(Stored data entries)

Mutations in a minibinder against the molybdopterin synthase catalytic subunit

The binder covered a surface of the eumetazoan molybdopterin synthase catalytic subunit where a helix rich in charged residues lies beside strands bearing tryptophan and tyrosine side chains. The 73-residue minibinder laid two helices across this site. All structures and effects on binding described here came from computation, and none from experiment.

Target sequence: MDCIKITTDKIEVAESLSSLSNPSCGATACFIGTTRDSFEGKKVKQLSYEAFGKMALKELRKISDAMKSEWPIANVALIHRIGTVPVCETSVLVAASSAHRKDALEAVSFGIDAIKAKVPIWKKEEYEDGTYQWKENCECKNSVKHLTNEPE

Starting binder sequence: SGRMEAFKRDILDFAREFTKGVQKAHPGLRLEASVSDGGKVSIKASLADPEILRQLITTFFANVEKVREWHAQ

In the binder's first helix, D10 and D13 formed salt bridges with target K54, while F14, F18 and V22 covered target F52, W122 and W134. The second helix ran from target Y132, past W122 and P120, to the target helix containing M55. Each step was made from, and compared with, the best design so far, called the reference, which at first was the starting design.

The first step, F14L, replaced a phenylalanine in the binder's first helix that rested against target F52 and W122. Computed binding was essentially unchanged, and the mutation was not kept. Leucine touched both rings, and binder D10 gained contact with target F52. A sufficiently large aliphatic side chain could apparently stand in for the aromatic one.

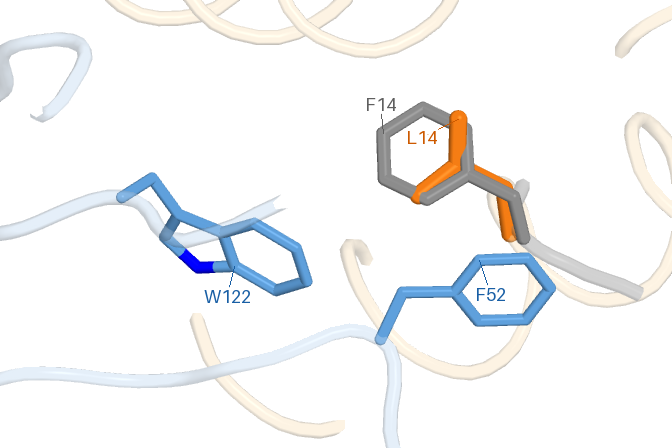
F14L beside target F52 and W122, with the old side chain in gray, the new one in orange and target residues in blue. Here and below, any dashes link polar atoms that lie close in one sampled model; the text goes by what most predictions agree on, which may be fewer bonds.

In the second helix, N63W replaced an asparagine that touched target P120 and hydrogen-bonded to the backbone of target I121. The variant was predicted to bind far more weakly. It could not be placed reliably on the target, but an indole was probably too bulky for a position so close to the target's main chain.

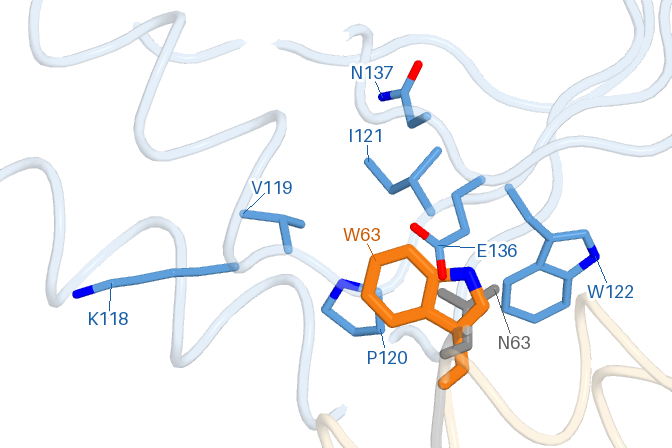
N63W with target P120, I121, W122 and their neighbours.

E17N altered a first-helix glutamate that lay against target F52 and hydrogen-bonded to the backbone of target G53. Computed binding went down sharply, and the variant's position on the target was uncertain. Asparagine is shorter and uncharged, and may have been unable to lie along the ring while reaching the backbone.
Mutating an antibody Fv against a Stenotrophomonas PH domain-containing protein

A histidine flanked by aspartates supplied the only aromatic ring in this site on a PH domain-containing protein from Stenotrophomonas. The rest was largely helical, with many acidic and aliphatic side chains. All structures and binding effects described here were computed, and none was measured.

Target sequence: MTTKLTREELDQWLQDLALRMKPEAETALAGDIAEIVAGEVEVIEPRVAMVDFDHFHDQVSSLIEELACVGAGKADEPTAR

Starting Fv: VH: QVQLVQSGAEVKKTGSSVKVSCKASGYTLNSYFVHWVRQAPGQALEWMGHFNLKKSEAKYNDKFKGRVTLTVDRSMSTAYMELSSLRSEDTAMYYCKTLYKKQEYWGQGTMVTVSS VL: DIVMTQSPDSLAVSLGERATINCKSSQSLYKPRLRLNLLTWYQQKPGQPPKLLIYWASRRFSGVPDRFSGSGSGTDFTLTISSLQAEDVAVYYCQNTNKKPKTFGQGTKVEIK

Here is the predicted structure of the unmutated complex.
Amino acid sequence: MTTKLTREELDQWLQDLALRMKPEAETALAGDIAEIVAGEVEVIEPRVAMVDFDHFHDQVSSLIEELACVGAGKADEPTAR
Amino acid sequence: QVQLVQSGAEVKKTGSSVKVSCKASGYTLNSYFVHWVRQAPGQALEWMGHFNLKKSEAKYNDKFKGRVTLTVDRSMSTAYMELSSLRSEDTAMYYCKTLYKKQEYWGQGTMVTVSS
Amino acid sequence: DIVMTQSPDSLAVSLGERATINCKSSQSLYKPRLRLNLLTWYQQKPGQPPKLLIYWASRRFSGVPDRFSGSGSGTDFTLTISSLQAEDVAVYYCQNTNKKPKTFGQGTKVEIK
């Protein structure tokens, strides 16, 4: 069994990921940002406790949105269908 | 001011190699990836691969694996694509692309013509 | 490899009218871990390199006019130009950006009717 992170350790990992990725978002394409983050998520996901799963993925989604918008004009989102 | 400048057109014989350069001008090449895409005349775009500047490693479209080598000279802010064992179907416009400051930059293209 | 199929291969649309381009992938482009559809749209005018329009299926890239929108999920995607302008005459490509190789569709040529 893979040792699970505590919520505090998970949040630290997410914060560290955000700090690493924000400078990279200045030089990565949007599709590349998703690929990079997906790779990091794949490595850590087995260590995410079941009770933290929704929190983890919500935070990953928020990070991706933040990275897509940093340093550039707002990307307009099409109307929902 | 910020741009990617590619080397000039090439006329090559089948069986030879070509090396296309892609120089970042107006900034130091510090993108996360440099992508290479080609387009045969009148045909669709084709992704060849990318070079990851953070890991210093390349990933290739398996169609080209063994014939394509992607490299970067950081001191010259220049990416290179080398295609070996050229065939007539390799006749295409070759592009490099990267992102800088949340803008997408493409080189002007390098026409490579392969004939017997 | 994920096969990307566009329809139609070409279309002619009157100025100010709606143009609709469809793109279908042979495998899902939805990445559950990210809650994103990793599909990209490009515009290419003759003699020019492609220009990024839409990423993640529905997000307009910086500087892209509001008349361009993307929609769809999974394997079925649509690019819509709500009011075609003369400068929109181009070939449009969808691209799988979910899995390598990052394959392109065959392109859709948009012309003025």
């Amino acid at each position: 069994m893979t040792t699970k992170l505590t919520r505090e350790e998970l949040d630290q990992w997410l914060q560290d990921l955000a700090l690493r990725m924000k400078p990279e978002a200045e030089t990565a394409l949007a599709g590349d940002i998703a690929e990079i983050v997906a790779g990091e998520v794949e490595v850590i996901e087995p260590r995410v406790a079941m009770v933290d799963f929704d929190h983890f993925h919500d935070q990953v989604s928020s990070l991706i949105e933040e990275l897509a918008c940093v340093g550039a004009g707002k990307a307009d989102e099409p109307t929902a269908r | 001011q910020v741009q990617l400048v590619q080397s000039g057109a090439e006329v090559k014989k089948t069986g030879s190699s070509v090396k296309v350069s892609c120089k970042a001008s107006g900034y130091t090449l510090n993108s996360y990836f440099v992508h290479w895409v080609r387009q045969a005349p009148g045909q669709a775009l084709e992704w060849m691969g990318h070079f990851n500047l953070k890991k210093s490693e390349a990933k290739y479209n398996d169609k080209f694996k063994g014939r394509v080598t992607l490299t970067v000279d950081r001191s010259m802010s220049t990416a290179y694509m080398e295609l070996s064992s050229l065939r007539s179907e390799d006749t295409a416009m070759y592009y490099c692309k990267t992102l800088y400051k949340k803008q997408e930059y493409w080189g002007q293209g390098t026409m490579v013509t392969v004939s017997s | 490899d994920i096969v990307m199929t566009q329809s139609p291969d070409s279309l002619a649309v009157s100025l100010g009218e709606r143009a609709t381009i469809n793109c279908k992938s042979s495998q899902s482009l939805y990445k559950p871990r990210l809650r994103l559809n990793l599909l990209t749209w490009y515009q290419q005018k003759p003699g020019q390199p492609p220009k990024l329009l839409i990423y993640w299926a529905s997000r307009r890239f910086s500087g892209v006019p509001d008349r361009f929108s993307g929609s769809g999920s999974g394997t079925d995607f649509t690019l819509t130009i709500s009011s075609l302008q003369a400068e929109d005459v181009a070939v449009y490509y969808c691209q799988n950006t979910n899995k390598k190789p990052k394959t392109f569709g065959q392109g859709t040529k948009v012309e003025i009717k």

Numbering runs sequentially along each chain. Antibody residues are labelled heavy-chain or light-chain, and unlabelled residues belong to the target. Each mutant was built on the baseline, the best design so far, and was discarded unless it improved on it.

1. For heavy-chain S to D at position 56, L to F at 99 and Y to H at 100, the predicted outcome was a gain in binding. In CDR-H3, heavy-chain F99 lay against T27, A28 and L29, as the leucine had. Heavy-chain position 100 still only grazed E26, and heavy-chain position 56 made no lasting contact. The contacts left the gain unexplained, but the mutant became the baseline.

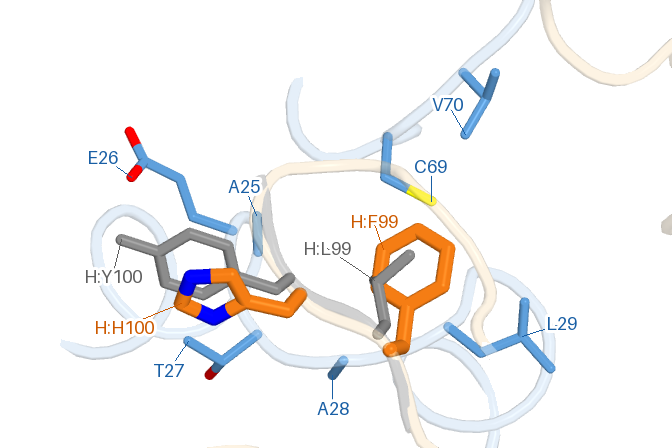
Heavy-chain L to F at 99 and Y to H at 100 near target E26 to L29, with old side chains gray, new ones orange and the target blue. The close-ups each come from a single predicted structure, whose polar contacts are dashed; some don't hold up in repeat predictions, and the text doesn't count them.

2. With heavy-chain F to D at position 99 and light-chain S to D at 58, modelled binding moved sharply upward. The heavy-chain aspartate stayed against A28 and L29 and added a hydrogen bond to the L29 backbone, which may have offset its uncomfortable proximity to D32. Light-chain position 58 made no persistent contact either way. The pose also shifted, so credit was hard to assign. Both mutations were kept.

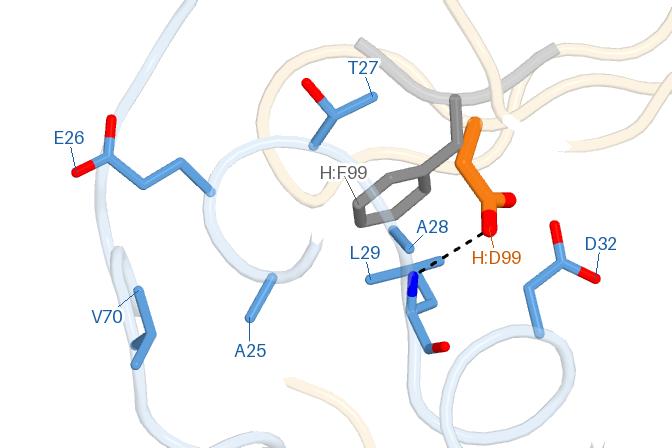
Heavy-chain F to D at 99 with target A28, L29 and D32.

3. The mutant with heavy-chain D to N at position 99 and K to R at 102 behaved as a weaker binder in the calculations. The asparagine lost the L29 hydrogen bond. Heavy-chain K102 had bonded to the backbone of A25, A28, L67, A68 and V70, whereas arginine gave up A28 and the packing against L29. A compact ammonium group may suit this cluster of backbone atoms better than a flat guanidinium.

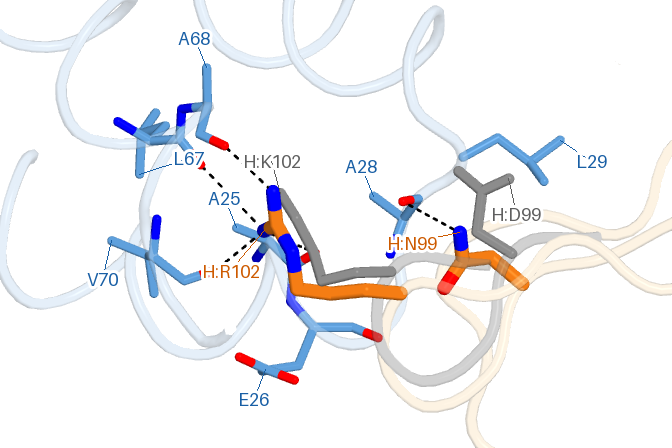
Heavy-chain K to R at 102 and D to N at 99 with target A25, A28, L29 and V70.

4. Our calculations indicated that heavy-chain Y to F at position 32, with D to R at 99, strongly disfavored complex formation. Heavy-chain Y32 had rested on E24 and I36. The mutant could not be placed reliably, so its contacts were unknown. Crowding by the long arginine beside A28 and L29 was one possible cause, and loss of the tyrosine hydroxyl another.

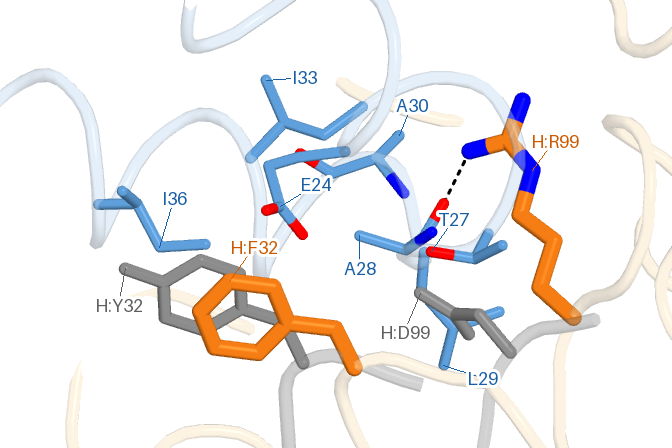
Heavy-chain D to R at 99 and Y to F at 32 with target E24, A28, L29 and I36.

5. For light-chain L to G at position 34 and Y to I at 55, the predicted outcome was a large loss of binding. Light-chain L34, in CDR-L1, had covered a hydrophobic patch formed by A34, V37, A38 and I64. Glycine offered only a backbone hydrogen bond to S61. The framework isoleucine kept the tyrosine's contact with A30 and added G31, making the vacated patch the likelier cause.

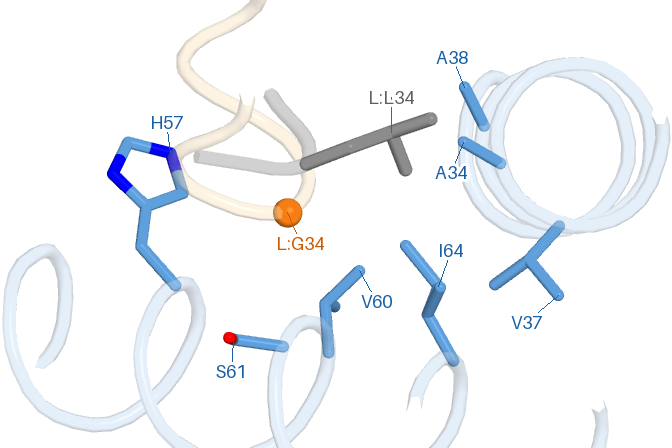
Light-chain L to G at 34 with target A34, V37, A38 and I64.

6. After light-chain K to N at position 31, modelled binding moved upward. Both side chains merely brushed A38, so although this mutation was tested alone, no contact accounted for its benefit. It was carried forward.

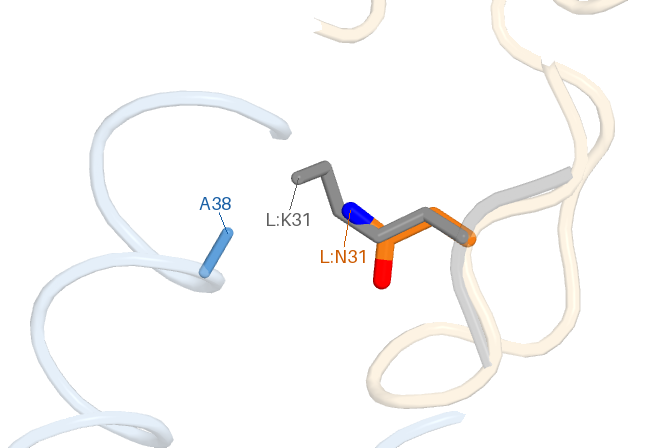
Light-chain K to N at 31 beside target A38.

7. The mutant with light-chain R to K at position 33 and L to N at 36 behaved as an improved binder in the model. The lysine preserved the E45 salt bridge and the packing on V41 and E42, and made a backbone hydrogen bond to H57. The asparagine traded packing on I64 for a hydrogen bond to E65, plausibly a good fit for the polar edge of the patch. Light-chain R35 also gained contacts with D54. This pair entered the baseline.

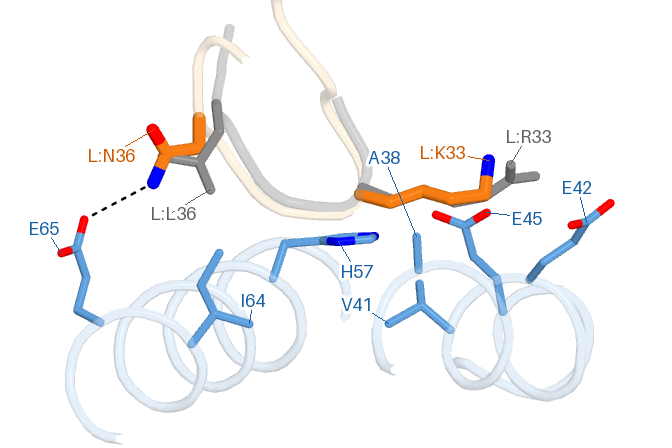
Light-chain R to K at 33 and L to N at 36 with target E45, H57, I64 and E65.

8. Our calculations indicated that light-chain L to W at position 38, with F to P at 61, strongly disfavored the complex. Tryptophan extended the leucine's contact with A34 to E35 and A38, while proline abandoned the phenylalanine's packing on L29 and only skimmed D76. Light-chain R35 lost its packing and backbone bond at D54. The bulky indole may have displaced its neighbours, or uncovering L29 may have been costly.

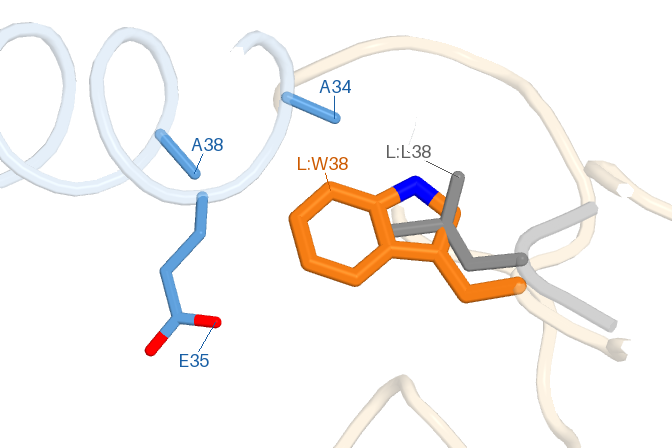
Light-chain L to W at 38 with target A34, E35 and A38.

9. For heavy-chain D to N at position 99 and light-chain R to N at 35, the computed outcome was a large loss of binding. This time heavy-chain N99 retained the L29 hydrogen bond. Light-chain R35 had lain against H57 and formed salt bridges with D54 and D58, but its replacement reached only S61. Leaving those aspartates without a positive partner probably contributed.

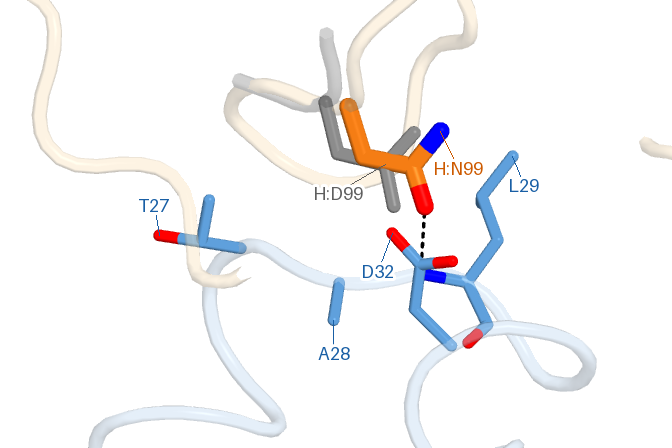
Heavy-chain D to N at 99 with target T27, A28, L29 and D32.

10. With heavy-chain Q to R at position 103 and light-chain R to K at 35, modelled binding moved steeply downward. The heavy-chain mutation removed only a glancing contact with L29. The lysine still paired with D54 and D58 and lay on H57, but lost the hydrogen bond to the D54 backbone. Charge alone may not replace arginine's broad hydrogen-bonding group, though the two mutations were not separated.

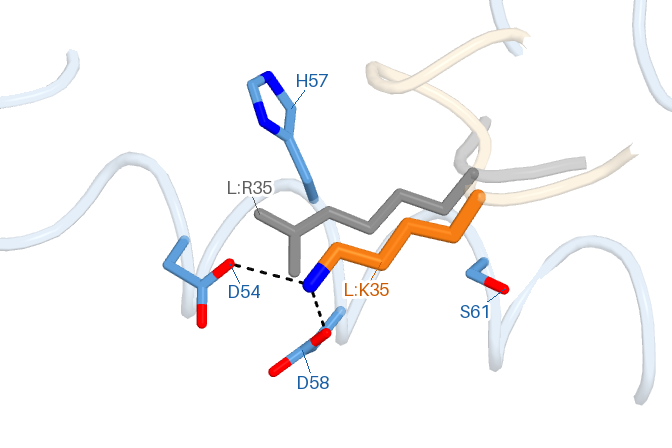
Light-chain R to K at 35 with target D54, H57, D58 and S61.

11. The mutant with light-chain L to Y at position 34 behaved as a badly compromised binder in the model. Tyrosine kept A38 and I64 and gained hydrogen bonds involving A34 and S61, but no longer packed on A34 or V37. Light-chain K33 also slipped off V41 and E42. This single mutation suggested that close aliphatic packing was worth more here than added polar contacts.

EXERCISE
For each line above that contains the word "second", copy that line.

RESPONSE AREA
In the binder's first helix, D10 and D13 formed salt bridges with target K54, while F14, F18 and V22 covered target F52, W122 and W134. The second helix ran from target Y132, past W122 and P120, to the target helix containing M55. Each step was made from, and compared with, the best design so far, called the reference, which at first was the starting design.
In the second helix, N63W replaced an asparagine that touched target P120 and hydrogen-bonded to the backbone of target I121. The variant was predicted to bind far more weakly. It could not be placed reliably on the target, but an indole was probably too bulky for a position so close to the target's main chain.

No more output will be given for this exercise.